[Records from a collection]
^^^^
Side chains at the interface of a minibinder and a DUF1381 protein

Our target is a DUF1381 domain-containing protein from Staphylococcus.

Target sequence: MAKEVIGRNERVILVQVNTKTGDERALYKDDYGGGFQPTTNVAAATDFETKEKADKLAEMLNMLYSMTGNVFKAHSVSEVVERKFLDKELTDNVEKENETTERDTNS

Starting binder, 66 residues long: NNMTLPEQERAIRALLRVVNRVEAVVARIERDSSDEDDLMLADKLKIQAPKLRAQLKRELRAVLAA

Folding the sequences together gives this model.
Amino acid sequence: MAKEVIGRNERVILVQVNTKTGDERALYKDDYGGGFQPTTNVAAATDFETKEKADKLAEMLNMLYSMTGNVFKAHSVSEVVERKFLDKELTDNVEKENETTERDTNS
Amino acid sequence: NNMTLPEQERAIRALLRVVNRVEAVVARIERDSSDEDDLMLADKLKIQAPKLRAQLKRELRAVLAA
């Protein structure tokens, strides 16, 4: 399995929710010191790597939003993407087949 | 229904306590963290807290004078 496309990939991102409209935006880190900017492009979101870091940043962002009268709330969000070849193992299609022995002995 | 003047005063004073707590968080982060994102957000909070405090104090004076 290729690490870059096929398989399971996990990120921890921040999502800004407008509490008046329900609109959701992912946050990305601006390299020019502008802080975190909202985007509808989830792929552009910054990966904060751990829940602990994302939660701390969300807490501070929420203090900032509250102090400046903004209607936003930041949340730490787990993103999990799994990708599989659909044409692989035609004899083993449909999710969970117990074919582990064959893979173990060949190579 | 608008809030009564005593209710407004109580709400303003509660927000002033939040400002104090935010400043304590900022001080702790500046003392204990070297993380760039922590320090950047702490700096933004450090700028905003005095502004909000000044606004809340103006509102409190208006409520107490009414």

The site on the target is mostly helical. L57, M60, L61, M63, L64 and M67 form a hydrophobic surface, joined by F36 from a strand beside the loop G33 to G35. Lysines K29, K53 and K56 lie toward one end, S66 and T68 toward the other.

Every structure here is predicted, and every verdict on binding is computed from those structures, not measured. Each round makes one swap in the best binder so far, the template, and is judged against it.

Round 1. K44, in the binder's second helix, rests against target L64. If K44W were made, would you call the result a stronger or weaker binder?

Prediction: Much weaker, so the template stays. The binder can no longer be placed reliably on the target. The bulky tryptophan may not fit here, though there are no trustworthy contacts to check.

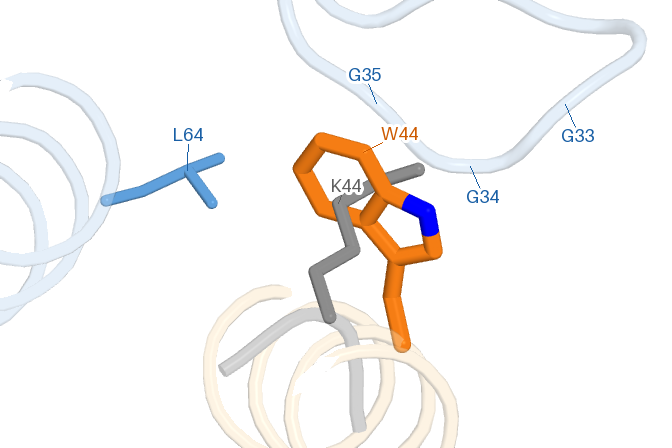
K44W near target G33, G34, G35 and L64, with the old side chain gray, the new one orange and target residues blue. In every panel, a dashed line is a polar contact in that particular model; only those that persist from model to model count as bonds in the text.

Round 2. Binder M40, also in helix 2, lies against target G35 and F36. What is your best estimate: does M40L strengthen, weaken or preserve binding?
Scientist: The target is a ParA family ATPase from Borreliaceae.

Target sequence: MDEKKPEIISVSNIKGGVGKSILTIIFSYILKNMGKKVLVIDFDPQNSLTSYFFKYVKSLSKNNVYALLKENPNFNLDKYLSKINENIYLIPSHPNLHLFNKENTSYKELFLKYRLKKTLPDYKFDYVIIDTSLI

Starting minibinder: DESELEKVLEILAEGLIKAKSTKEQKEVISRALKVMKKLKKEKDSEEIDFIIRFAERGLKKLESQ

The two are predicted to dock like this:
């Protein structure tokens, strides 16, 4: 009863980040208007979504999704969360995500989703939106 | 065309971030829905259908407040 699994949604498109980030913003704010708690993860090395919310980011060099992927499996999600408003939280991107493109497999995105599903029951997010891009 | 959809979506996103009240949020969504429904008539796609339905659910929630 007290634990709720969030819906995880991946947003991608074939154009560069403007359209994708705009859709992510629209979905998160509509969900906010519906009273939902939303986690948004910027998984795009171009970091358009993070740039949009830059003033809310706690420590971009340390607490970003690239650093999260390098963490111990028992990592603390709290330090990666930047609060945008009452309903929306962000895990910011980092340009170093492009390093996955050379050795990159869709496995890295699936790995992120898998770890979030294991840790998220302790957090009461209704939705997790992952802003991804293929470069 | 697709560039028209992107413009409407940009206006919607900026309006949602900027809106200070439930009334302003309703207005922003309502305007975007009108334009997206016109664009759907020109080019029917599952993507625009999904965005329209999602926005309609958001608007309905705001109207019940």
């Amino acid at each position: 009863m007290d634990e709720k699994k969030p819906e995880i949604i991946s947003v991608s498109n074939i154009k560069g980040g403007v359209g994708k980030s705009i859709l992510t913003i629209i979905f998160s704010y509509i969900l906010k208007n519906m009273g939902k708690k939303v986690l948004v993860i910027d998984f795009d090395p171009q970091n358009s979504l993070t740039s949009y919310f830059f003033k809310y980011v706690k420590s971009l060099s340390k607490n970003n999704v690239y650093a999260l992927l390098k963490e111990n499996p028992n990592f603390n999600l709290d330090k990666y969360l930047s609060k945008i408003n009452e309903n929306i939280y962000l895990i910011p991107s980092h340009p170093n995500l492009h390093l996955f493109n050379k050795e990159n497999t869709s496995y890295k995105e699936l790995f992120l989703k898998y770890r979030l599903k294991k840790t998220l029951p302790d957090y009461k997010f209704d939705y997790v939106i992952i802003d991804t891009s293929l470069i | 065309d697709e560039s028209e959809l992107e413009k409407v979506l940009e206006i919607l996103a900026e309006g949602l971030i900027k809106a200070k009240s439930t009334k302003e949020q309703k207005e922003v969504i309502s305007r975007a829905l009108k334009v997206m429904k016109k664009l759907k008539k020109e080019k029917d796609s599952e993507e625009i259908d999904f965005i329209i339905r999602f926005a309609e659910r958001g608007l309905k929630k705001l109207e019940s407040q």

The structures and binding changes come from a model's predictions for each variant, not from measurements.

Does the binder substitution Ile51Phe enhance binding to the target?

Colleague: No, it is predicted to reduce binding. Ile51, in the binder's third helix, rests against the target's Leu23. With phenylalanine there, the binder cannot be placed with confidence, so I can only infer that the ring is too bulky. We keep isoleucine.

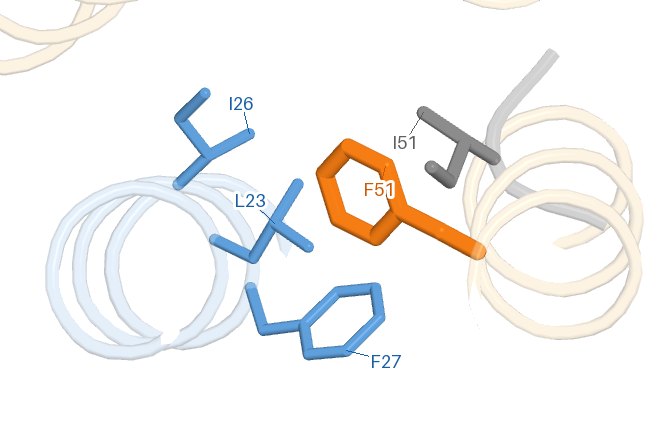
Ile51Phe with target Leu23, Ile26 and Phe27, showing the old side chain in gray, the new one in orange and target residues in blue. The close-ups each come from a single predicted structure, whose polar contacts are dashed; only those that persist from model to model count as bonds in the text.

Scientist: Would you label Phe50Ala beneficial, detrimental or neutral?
^^^^
Description of the task:
Find how many lines in the entries include the string "every", and state only the number.

Final answer:
2